Empirically, usability testing shows rejection rates rise sharply when authentication adds more than two new steps.

I’d love to hear from others—what design trade-offs have you found most effective in aligning user convenience with real security gains?


There is a certain point where the infrastructure of access control eclipses the problem space of the thing to be done. No one wants to have to learn LDAP++applied cryptography to set up their jig to do their thing.

Now, access control may very well be the jig that makes accountancy and modern business tractable, but it is still nevertheless, a massive problem surface orthogonal to most tasks.


I believe

   !usable -> !secure


I’ve been exploring how AI is reshaping top-of-funnel growth for B2B SaaS. A few patterns stand out:

1. AI is driving hyper-personalization at scale, especially in outbound messaging where dynamic content adapts in real time to prospect behavior.

2. Predictive intent models are proving more reliable than traditional firmographic filters, helping teams prioritize accounts with higher conversion likelihood.

3. Multi-channel orchestration is shifting from manual sequencing to algorithmic optimization—AI selects touchpoints and cadence based on historical engagement data.

The challenge isn’t lack of tools but integrating these systems without fragmenting data flows. How are you managing the integration between AI-led demand gen systems and legacy CRMs?


I wrote this piece to explore how tech debt accumulates and why it often undermines scaling efforts if left unresolved.

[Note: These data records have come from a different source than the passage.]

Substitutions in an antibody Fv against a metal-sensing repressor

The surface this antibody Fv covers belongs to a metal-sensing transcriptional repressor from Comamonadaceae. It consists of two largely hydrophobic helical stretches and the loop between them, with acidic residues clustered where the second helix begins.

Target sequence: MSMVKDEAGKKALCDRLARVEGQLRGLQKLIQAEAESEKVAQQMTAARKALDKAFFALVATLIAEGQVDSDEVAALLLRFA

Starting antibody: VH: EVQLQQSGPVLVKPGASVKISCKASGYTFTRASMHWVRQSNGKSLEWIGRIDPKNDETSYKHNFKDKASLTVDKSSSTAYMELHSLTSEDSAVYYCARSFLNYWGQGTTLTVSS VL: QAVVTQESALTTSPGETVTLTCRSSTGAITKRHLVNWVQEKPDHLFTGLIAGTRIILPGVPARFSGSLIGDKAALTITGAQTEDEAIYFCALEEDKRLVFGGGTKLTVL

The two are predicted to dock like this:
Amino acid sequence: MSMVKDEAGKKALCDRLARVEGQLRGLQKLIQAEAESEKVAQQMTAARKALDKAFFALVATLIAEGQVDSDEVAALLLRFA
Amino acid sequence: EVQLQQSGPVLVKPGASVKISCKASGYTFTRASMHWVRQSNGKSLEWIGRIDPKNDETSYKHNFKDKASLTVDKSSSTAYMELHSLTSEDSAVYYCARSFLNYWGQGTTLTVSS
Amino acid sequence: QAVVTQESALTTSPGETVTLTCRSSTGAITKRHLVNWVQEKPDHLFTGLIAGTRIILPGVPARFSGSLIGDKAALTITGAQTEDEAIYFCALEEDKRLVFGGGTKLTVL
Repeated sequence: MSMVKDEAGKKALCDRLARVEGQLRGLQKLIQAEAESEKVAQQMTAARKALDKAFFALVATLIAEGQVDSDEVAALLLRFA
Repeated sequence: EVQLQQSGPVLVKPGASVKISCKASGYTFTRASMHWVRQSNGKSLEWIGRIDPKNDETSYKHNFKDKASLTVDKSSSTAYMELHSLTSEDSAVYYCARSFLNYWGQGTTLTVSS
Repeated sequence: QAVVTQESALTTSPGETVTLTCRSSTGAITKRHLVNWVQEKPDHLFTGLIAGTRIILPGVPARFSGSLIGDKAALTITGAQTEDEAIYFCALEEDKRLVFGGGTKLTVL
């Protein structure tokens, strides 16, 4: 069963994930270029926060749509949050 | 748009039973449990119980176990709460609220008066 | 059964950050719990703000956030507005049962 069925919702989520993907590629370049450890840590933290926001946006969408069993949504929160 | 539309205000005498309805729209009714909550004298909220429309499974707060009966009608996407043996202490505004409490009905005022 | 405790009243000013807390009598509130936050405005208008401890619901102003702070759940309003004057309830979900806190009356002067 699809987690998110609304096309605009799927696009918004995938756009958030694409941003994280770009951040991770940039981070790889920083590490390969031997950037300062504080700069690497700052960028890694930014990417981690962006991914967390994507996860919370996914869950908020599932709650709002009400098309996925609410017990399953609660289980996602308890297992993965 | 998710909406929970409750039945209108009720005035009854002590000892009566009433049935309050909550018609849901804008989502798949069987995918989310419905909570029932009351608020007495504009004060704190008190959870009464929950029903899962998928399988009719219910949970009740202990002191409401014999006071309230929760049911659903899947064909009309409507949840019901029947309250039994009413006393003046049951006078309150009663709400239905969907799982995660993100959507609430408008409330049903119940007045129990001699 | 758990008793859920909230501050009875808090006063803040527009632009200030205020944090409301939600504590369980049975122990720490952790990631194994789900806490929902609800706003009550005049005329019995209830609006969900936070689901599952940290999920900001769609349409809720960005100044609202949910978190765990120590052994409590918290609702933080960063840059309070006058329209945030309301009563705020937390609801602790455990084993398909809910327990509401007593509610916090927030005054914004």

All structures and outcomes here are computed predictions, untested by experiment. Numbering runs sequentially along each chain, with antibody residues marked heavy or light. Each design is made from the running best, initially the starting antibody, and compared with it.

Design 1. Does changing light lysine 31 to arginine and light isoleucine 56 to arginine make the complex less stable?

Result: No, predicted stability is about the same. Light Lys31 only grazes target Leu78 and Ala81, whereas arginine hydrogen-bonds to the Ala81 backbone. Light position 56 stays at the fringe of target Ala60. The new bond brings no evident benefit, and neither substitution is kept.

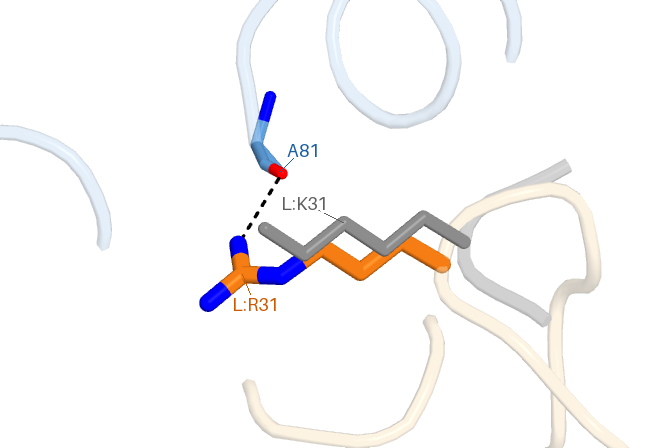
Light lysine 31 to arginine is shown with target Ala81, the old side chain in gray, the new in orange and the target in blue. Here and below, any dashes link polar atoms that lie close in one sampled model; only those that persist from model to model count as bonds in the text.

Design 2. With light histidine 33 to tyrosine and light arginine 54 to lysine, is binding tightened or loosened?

Two points stood out during my analysis: first, that debt isn’t inherently bad—it’s a trade-off that enables speed, but compounding interest appears when teams skip foundational fixes. Second, systemic failures emerge when architectural shortcuts stack, making later feature work exponentially harder.

In practice, addressing debt early often means pausing new development to refactor core data models, testing harnesses, or CI/CD pipelines.

For those here who’ve scaled fast-growing systems, how do you balance debt repayment against product velocity?


I’ve been thinking about the paradox where technically strong products succeed early but later stagnate under non-technical leadership. A specific challenge I’ve seen is when executives optimize for speed-to-market while ignoring long-term maintainability, creating technical debt that compounds later.

For those building or leading technical companies, how do you balance short-term execution with leadership that truly understands technical depth?


Akamai identity cloud shutting down, migrate to other CIAM identity providers


This article highlights a critical, often-overlooked security gap in how organizations manage AI agents: applying human identity frameworks to digital workers that operate continuously and at a high volume.

The author stresses the need for purpose-built AI agent identity systems featuring automated credential rotation, real-time policy evaluation, and behavioral analytics.

For those working on AI workforce security, what techniques have you found effective for dynamic authorization and auditability?